_Recorded information_.
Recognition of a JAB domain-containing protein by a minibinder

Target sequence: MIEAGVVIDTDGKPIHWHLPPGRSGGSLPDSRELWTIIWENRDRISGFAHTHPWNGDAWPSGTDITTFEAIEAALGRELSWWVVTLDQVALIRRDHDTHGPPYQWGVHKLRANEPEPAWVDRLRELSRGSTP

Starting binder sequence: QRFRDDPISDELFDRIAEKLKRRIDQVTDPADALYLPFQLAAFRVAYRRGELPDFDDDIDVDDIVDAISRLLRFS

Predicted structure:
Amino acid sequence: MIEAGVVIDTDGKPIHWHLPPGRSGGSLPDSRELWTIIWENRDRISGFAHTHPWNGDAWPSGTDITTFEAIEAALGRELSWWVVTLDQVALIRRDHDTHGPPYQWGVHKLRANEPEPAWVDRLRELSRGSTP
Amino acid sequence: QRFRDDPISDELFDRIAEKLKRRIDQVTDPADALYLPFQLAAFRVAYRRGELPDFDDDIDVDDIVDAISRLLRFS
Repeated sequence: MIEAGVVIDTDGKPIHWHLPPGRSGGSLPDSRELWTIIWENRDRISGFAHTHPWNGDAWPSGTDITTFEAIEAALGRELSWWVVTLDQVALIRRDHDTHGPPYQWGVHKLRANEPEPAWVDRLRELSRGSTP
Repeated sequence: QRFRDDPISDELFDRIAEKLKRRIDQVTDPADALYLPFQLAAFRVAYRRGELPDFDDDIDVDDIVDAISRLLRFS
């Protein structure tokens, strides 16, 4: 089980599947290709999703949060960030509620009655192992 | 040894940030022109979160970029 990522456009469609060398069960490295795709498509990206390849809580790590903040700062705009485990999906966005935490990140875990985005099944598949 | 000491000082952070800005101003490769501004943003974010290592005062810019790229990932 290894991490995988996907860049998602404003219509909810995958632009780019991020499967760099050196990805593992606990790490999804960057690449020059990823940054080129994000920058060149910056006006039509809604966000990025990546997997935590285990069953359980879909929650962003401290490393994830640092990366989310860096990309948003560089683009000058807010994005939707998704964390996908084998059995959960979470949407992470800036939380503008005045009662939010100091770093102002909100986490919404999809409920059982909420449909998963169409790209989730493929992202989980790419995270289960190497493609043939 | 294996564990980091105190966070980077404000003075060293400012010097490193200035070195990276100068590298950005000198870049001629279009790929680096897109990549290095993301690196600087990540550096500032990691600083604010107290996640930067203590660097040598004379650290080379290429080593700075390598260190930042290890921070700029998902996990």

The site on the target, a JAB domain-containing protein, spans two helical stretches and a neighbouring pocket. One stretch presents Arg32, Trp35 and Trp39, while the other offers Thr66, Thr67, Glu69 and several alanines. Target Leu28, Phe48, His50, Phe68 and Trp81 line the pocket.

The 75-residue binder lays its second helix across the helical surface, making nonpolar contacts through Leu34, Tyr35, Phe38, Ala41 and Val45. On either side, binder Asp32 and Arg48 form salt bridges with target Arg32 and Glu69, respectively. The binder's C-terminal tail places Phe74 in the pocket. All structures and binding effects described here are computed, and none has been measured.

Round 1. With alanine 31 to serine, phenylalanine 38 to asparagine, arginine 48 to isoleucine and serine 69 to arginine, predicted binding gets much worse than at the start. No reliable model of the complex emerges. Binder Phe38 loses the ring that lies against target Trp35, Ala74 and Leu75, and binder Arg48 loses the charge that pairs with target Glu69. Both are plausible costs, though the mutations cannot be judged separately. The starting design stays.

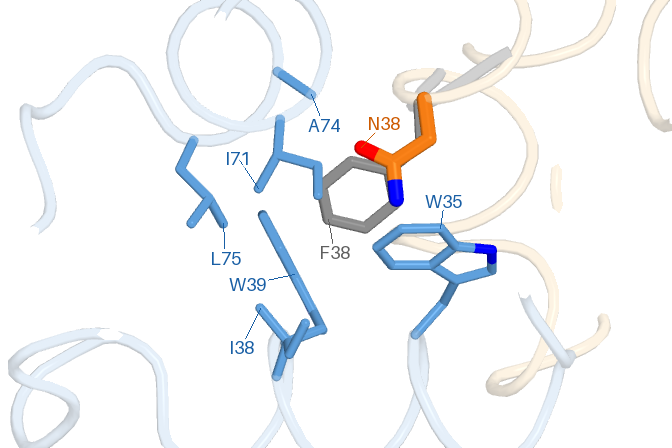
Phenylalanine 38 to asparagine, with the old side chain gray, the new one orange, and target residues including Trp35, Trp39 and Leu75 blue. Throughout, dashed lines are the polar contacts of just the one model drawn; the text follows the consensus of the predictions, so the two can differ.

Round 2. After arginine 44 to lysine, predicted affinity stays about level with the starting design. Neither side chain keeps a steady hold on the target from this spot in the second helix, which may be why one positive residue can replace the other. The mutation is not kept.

_What is expected_.
Gather up the lines containing the word "helical" from these records and copy them.

_Expected output_.
The site on the target, a JAB domain-containing protein, spans two helical stretches and a neighbouring pocket. One stretch presents Arg32, Trp35 and Trp39, while the other offers Thr66, Thr67, Glu69 and several alanines. Target Leu28, Phe48, His50, Phe68 and Trp81 line the pocket.
The 75-residue binder lays its second helix across the helical surface, making nonpolar contacts through Leu34, Tyr35, Phe38, Ala41 and Val45. On either side, binder Asp32 and Arg48 form salt bridges with target Arg32 and Glu69, respectively. The binder's C-terminal tail places Phe74 in the pocket. All structures and binding effects described here are computed, and none has been measured.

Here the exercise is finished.